[Records from a data collection]
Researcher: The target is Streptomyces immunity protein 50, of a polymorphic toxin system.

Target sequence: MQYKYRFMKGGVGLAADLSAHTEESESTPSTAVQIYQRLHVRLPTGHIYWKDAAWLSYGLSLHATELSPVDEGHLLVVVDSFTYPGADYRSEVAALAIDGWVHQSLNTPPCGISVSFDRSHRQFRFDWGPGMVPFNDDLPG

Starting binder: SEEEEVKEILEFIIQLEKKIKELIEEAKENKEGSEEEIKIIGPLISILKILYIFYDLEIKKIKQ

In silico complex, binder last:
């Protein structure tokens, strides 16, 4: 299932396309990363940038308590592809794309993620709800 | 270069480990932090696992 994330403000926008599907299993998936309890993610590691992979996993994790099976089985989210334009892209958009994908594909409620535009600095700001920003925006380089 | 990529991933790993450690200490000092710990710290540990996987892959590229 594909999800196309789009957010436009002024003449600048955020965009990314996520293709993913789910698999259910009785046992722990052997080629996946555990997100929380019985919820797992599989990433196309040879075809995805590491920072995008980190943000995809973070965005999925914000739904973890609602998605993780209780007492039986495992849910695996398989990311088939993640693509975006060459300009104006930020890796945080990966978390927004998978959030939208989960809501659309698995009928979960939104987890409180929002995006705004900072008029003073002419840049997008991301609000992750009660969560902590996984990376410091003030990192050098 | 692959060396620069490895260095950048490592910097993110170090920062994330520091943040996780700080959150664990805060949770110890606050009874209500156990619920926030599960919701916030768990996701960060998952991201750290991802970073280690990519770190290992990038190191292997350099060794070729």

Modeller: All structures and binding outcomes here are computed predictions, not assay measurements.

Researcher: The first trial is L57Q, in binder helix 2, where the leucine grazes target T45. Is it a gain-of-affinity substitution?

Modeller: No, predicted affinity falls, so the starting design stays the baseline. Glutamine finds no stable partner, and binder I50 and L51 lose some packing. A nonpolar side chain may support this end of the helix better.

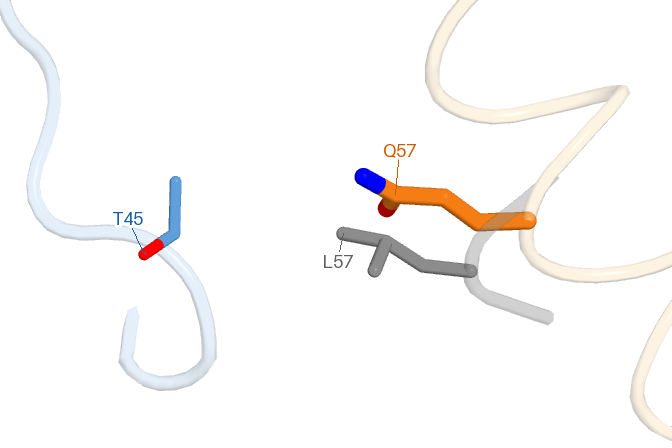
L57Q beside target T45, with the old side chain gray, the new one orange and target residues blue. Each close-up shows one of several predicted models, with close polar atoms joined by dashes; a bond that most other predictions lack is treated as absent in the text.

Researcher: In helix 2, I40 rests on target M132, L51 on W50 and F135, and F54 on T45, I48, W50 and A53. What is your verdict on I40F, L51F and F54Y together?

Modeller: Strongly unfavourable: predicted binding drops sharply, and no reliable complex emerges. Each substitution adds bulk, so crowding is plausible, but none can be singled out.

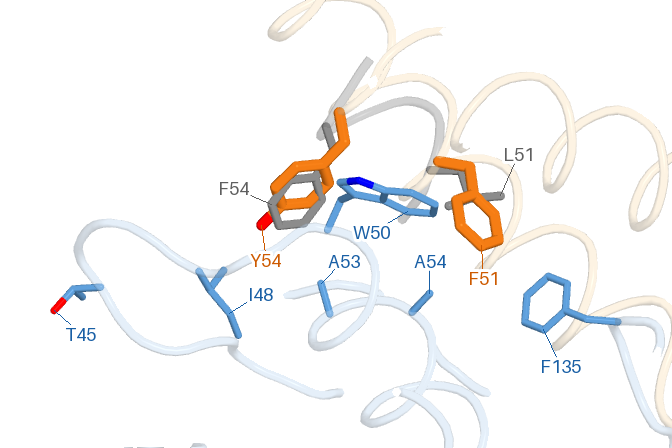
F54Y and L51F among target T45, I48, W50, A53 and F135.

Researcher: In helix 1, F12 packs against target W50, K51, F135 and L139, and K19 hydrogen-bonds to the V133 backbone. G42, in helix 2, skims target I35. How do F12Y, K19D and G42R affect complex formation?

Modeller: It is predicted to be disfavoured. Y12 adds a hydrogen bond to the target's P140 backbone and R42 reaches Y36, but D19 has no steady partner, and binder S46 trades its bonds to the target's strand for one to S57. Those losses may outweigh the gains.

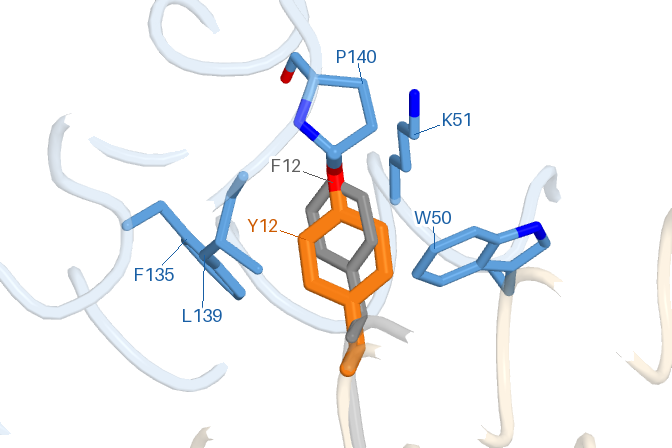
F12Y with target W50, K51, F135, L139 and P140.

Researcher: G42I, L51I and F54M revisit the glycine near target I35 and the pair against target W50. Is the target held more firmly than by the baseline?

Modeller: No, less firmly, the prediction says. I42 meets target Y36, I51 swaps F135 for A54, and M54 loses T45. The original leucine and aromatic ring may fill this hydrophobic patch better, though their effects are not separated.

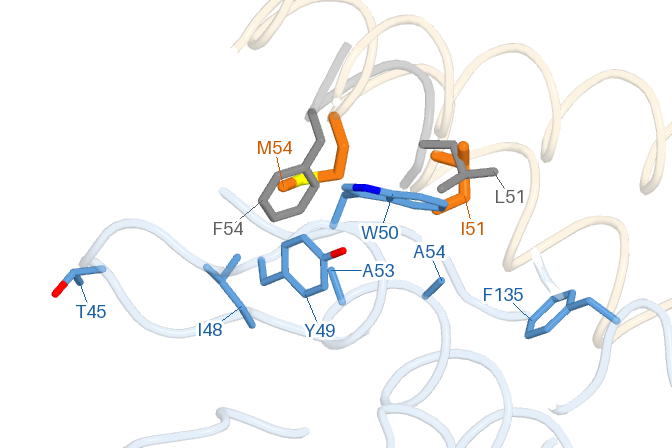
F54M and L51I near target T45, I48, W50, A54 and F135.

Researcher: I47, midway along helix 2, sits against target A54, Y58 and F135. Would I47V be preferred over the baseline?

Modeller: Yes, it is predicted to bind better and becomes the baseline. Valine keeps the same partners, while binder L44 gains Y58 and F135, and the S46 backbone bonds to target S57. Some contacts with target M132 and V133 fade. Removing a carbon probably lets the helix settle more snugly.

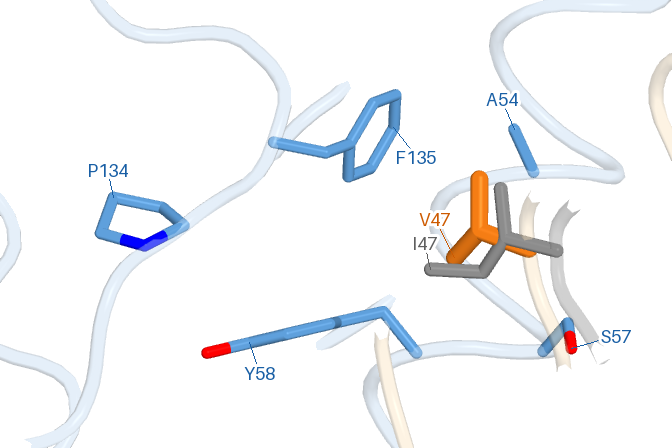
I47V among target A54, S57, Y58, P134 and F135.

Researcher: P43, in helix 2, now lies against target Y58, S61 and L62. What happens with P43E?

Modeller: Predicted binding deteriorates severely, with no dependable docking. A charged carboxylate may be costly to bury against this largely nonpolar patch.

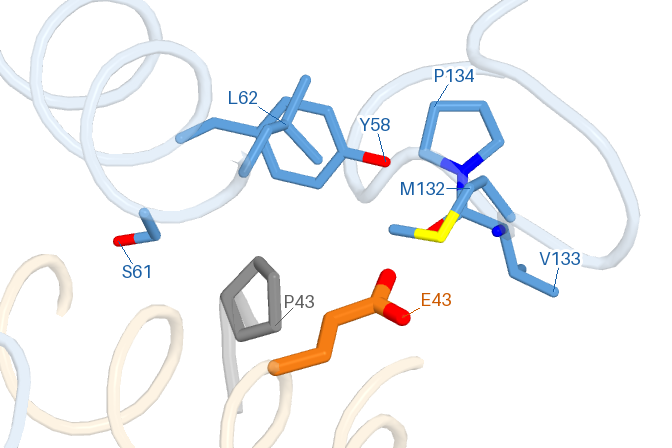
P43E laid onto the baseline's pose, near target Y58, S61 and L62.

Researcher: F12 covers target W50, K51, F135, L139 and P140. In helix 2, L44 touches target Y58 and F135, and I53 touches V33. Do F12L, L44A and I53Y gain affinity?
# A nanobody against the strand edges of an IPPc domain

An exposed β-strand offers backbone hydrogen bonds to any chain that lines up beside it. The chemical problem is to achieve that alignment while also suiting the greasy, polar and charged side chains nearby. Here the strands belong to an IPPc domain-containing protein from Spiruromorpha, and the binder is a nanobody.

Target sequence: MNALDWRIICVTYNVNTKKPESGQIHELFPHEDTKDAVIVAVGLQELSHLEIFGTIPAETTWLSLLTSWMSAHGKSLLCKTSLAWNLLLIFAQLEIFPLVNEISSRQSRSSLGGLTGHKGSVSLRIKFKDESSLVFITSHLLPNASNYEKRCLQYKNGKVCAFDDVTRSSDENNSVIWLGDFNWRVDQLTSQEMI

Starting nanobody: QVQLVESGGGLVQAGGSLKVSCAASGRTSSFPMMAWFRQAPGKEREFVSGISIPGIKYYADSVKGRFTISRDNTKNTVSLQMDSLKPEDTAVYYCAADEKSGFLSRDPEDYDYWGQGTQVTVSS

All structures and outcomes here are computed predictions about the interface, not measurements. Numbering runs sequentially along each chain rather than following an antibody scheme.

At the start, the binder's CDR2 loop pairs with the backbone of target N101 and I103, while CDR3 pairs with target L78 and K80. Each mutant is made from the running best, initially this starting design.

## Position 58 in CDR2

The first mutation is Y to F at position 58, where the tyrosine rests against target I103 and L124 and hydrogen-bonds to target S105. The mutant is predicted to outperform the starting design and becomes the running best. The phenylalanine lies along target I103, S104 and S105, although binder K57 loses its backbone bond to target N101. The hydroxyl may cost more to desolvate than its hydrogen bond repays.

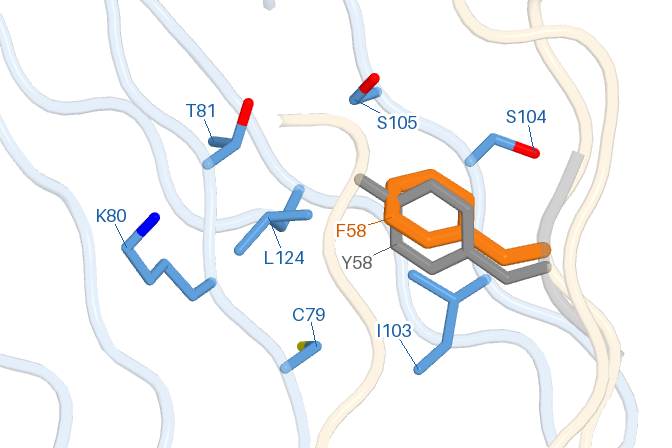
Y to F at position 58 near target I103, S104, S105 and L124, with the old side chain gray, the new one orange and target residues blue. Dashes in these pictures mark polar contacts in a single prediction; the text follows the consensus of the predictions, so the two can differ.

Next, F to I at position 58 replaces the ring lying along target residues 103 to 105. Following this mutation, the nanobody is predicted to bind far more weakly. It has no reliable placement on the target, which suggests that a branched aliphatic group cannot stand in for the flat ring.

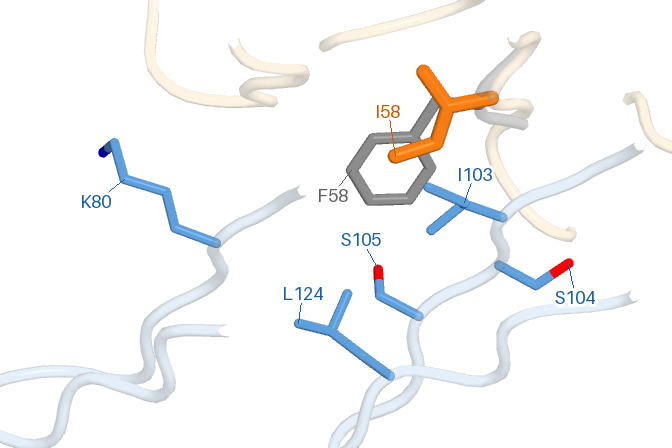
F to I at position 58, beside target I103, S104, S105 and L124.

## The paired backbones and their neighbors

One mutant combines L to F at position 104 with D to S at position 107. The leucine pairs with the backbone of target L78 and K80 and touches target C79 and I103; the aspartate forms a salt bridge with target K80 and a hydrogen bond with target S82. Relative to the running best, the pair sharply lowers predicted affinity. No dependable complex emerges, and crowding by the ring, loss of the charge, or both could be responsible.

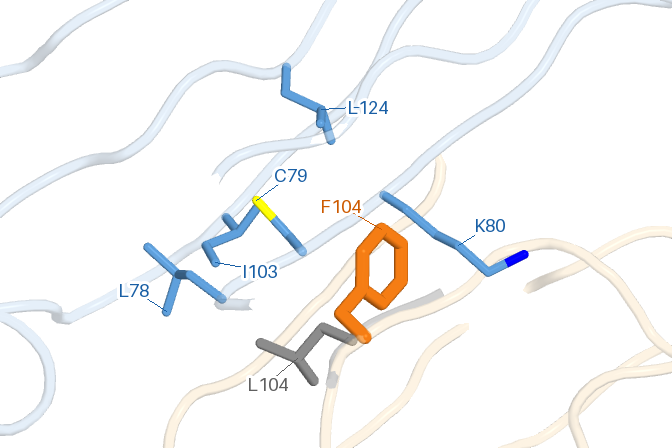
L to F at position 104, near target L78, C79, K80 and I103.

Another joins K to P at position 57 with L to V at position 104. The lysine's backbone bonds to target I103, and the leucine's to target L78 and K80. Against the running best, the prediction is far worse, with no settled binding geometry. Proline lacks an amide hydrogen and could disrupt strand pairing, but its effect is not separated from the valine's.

#### TASK BRIEF:
Reproduce the data above exactly, leaving each picture out.

#### RESPONSE BELOW:
Researcher: The target is Streptomyces immunity protein 50, of a polymorphic toxin system.

Target sequence: MQYKYRFMKGGVGLAADLSAHTEESESTPSTAVQIYQRLHVRLPTGHIYWKDAAWLSYGLSLHATELSPVDEGHLLVVVDSFTYPGADYRSEVAALAIDGWVHQSLNTPPCGISVSFDRSHRQFRFDWGPGMVPFNDDLPG

Starting binder: SEEEEVKEILEFIIQLEKKIKELIEEAKENKEGSEEEIKIIGPLISILKILYIFYDLEIKKIKQ

In silico complex, binder last:
């Protein structure tokens, strides 16, 4: 299932396309990363940038308590592809794309993620709800 | 270069480990932090696992 994330403000926008599907299993998936309890993610590691992979996993994790099976089985989210334009892209958009994908594909409620535009600095700001920003925006380089 | 990529991933790993450690200490000092710990710290540990996987892959590229 594909999800196309789009957010436009002024003449600048955020965009990314996520293709993913789910698999259910009785046992722990052997080629996946555990997100929380019985919820797992599989990433196309040879075809995805590491920072995008980190943000995809973070965005999925914000739904973890609602998605993780209780007492039986495992849910695996398989990311088939993640693509975006060459300009104006930020890796945080990966978390927004998978959030939208989960809501659309698995009928979960939104987890409180929002995006705004900072008029003073002419840049997008991301609000992750009660969560902590996984990376410091003030990192050098 | 692959060396620069490895260095950048490592910097993110170090920062994330520091943040996780700080959150664990805060949770110890606050009874209500156990619920926030599960919701916030768990996701960060998952991201750290991802970073280690990519770190290992990038190191292997350099060794070729």

Modeller: All structures and binding outcomes here are computed predictions, not assay measurements.

Researcher: The first trial is L57Q, in binder helix 2, where the leucine grazes target T45. Is it a gain-of-affinity substitution?

Modeller: No, predicted affinity falls, so the starting design stays the baseline. Glutamine finds no stable partner, and binder I50 and L51 lose some packing. A nonpolar side chain may support this end of the helix better.

L57Q beside target T45, with the old side chain gray, the new one orange and target residues blue. Each close-up shows one of several predicted models, with close polar atoms joined by dashes; a bond that most other predictions lack is treated as absent in the text.

Researcher: In helix 2, I40 rests on target M132, L51 on W50 and F135, and F54 on T45, I48, W50 and A53. What is your verdict on I40F, L51F and F54Y together?

Modeller: Strongly unfavourable: predicted binding drops sharply, and no reliable complex emerges. Each substitution adds bulk, so crowding is plausible, but none can be singled out.

F54Y and L51F among target T45, I48, W50, A53 and F135.

Researcher: In helix 1, F12 packs against target W50, K51, F135 and L139, and K19 hydrogen-bonds to the V133 backbone. G42, in helix 2, skims target I35. How do F12Y, K19D and G42R affect complex formation?

Modeller: It is predicted to be disfavoured. Y12 adds a hydrogen bond to the target's P140 backbone and R42 reaches Y36, but D19 has no steady partner, and binder S46 trades its bonds to the target's strand for one to S57. Those losses may outweigh the gains.

F12Y with target W50, K51, F135, L139 and P140.

Researcher: G42I, L51I and F54M revisit the glycine near target I35 and the pair against target W50. Is the target held more firmly than by the baseline?

Modeller: No, less firmly, the prediction says. I42 meets target Y36, I51 swaps F135 for A54, and M54 loses T45. The original leucine and aromatic ring may fill this hydrophobic patch better, though their effects are not separated.

F54M and L51I near target T45, I48, W50, A54 and F135.

Researcher: I47, midway along helix 2, sits against target A54, Y58 and F135. Would I47V be preferred over the baseline?

Modeller: Yes, it is predicted to bind better and becomes the baseline. Valine keeps the same partners, while binder L44 gains Y58 and F135, and the S46 backbone bonds to target S57. Some contacts with target M132 and V133 fade. Removing a carbon probably lets the helix settle more snugly.

I47V among target A54, S57, Y58, P134 and F135.

Researcher: P43, in helix 2, now lies against target Y58, S61 and L62. What happens with P43E?

Modeller: Predicted binding deteriorates severely, with no dependable docking. A charged carboxylate may be costly to bury against this largely nonpolar patch.

P43E laid onto the baseline's pose, near target Y58, S61 and L62.

Researcher: F12 covers target W50, K51, F135, L139 and P140. In helix 2, L44 touches target Y58 and F135, and I53 touches V33. Do F12L, L44A and I53Y gain affinity?
# A nanobody against the strand edges of an IPPc domain

An exposed β-strand offers backbone hydrogen bonds to any chain that lines up beside it. The chemical problem is to achieve that alignment while also suiting the greasy, polar and charged side chains nearby. Here the strands belong to an IPPc domain-containing protein from Spiruromorpha, and the binder is a nanobody.

Target sequence: MNALDWRIICVTYNVNTKKPESGQIHELFPHEDTKDAVIVAVGLQELSHLEIFGTIPAETTWLSLLTSWMSAHGKSLLCKTSLAWNLLLIFAQLEIFPLVNEISSRQSRSSLGGLTGHKGSVSLRIKFKDESSLVFITSHLLPNASNYEKRCLQYKNGKVCAFDDVTRSSDENNSVIWLGDFNWRVDQLTSQEMI

Starting nanobody: QVQLVESGGGLVQAGGSLKVSCAASGRTSSFPMMAWFRQAPGKEREFVSGISIPGIKYYADSVKGRFTISRDNTKNTVSLQMDSLKPEDTAVYYCAADEKSGFLSRDPEDYDYWGQGTQVTVSS

All structures and outcomes here are computed predictions about the interface, not measurements. Numbering runs sequentially along each chain rather than following an antibody scheme.

At the start, the binder's CDR2 loop pairs with the backbone of target N101 and I103, while CDR3 pairs with target L78 and K80. Each mutant is made from the running best, initially this starting design.

## Position 58 in CDR2

The first mutation is Y to F at position 58, where the tyrosine rests against target I103 and L124 and hydrogen-bonds to target S105. The mutant is predicted to outperform the starting design and becomes the running best. The phenylalanine lies along target I103, S104 and S105, although binder K57 loses its backbone bond to target N101. The hydroxyl may cost more to desolvate than its hydrogen bond repays.

Y to F at position 58 near target I103, S104, S105 and L124, with the old side chain gray, the new one orange and target residues blue. Dashes in these pictures mark polar contacts in a single prediction; the text follows the consensus of the predictions, so the two can differ.

Next, F to I at position 58 replaces the ring lying along target residues 103 to 105. Following this mutation, the nanobody is predicted to bind far more weakly. It has no reliable placement on the target, which suggests that a branched aliphatic group cannot stand in for the flat ring.

F to I at position 58, beside target I103, S104, S105 and L124.

## The paired backbones and their neighbors

One mutant combines L to F at position 104 with D to S at position 107. The leucine pairs with the backbone of target L78 and K80 and touches target C79 and I103; the aspartate forms a salt bridge with target K80 and a hydrogen bond with target S82. Relative to the running best, the pair sharply lowers predicted affinity. No dependable complex emerges, and crowding by the ring, loss of the charge, or both could be responsible.

L to F at position 104, near target L78, C79, K80 and I103.

Another joins K to P at position 57 with L to V at position 104. The lysine's backbone bonds to target I103, and the leucine's to target L78 and K80. Against the running best, the prediction is far worse, with no settled binding geometry. Proline lacks an amide hydrogen and could disrupt strand pairing, but its effect is not separated from the valine's.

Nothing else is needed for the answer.